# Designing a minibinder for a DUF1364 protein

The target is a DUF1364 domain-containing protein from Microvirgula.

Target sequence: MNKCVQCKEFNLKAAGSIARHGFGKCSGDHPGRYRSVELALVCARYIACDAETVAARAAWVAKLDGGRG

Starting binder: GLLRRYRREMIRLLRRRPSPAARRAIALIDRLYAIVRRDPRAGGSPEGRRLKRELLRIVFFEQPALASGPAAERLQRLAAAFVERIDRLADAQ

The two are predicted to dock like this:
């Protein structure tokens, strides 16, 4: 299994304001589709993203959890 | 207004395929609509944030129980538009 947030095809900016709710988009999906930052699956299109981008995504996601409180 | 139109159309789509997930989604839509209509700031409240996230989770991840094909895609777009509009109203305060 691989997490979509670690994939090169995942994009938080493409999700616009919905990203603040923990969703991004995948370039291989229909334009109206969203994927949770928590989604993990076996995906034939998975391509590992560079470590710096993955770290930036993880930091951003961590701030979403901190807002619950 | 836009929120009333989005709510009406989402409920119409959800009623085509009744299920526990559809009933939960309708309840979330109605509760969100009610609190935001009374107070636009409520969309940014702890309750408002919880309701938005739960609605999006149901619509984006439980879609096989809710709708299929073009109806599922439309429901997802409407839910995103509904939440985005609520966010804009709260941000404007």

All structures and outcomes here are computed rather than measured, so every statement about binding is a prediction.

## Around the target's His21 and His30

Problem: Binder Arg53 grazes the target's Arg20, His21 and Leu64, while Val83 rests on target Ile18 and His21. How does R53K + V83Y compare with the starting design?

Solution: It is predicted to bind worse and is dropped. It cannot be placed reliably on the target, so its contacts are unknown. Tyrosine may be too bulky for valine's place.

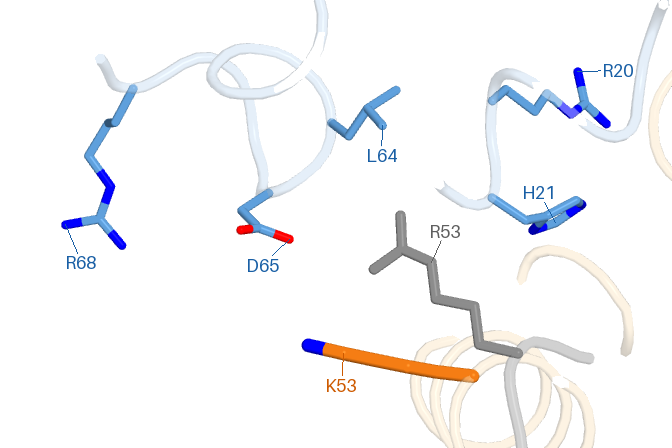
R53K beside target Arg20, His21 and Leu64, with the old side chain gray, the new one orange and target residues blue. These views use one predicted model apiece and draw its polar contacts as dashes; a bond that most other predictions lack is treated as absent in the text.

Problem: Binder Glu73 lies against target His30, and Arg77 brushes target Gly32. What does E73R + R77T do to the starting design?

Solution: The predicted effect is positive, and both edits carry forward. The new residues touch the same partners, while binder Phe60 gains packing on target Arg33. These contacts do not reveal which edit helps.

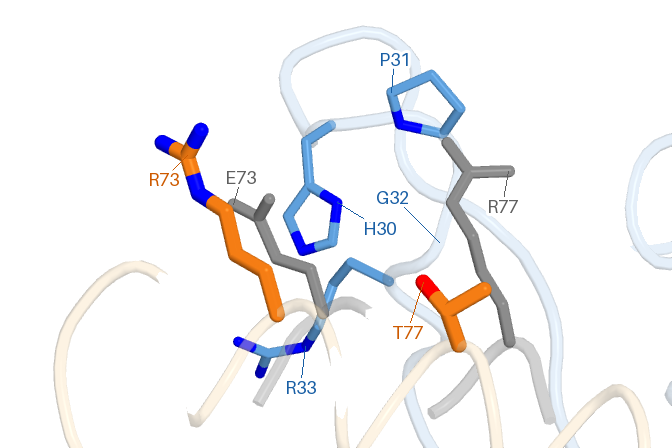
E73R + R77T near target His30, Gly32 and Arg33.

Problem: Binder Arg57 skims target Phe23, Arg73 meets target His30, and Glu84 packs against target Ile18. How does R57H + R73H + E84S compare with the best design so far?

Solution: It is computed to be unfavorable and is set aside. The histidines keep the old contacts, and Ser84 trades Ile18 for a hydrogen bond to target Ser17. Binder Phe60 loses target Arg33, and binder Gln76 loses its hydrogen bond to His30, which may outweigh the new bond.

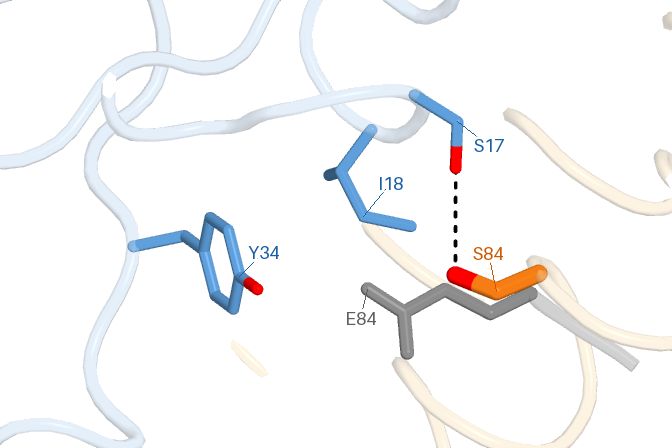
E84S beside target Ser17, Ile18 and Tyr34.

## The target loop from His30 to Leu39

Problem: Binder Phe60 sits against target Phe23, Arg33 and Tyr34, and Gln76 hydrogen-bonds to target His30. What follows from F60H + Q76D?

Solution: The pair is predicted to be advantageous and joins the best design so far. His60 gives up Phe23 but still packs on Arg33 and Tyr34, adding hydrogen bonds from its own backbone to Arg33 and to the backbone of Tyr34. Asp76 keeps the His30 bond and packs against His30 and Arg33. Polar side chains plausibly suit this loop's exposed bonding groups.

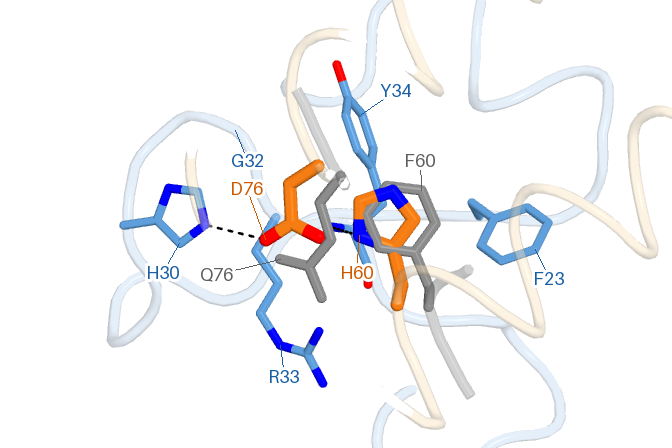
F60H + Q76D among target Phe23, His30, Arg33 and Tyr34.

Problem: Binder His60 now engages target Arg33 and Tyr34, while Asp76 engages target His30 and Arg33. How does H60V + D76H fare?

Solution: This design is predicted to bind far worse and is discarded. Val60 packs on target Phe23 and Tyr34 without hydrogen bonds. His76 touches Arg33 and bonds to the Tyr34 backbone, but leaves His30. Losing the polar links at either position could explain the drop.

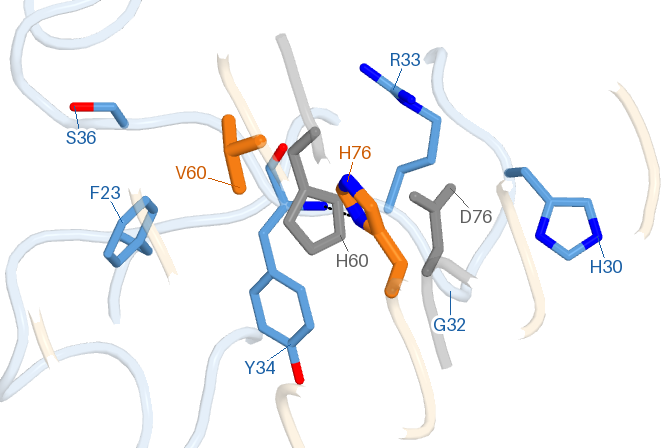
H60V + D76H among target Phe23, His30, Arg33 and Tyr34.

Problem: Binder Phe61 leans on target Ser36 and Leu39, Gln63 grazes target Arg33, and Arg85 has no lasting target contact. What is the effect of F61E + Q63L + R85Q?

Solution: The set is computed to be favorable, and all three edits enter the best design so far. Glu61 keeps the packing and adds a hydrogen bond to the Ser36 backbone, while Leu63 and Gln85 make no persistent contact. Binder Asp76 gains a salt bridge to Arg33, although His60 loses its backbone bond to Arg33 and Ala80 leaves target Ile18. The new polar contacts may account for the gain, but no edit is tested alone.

----

Problem to work on -> Some lines of the material above contain the string "grazes". Please state how many, giving the number alone.

Completed exercise -> 2